松田微怔,下意識抬眸,錯愕地問,“她想起來了”
“沒有。”金發青年輕輕笑了一下,“她隨便放了個地方,然后就找到景那里了,可能是景想見她了吧。”
“也是,這么久沒去看他他擔心了吧。那家伙從以前起就是個老媽子的性格。”
“這句話可別讓景聽到。”對面人朝他伸出手。
“聽到了他現在也不能跳起來打我啊。”
松田陣平垂眸叼起了煙,近乎無賴地說,一邊默契地把煙盒往上抬了抬,降谷零修長的手指伸過來,夾起一根煙抽了出去。

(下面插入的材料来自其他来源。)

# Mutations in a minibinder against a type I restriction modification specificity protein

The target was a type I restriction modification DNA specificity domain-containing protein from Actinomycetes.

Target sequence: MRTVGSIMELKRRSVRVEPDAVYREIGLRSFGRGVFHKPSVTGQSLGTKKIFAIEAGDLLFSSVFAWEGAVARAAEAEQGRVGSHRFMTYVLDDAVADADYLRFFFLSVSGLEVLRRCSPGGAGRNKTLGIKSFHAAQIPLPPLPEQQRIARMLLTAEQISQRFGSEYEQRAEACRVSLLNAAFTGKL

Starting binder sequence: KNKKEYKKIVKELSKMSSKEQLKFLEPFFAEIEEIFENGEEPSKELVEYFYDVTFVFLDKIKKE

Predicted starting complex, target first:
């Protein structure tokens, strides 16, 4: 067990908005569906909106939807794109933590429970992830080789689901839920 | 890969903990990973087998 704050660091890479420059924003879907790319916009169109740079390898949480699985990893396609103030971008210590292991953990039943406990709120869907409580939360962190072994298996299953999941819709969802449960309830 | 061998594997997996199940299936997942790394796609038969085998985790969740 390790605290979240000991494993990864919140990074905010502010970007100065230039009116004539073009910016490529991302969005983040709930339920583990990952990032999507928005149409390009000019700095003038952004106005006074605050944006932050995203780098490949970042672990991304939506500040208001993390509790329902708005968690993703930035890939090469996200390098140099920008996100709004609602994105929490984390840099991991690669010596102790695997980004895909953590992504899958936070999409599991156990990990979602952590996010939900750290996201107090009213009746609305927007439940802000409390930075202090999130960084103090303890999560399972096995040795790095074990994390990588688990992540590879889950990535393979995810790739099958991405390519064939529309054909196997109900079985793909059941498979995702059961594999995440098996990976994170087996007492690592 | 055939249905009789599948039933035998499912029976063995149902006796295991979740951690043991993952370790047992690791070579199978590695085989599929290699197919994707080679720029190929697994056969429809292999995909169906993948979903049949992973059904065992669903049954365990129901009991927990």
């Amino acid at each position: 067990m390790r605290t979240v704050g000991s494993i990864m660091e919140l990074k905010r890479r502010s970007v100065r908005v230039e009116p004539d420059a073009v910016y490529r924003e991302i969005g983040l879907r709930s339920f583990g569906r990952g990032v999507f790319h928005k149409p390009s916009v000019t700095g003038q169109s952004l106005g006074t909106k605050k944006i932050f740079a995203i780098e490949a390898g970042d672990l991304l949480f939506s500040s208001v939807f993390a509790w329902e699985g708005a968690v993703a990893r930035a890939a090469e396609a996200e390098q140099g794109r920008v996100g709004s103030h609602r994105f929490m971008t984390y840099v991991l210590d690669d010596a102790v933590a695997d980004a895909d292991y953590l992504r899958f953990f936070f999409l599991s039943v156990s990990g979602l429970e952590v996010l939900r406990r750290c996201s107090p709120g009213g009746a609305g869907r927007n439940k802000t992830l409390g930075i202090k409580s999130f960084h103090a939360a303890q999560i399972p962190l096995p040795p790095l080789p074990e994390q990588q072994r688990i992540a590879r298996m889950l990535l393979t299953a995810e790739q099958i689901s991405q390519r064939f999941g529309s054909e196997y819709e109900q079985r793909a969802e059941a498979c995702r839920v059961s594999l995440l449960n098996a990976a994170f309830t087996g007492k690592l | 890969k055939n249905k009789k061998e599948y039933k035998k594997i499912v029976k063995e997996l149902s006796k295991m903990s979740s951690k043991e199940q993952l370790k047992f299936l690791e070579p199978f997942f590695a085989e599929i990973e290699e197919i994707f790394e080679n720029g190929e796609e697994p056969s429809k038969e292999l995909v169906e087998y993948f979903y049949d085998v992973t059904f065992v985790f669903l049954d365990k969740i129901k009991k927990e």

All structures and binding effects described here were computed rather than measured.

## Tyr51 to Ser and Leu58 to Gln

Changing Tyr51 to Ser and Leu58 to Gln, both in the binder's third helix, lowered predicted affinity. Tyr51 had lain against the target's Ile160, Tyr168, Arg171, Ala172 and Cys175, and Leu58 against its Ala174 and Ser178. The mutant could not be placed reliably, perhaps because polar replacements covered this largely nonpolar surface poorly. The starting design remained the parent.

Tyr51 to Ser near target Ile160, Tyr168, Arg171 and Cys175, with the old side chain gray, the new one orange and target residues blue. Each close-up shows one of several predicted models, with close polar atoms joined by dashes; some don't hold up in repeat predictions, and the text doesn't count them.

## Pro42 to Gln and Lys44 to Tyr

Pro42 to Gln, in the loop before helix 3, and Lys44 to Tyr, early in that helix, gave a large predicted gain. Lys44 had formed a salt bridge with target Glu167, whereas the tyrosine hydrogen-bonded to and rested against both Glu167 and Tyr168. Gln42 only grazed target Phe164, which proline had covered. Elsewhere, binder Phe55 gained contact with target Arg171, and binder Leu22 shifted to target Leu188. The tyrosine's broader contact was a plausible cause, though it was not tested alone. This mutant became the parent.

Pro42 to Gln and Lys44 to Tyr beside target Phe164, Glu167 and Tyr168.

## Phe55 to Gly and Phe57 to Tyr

“你下午給我發郵件說要帶輝月來看研二的時候我嚇了一跳。”
“還有能嚇到你的東西”
“是真的嚇了一跳啊,我還以為你會等事情結束再帶她過來。”
松田終于在另一個褲袋里翻出了打火機,然后“咔嚓”按出了一束火苗湊到了煙頭前。輕輕吐出一口煙氣,他轉手把打火機遞到對面。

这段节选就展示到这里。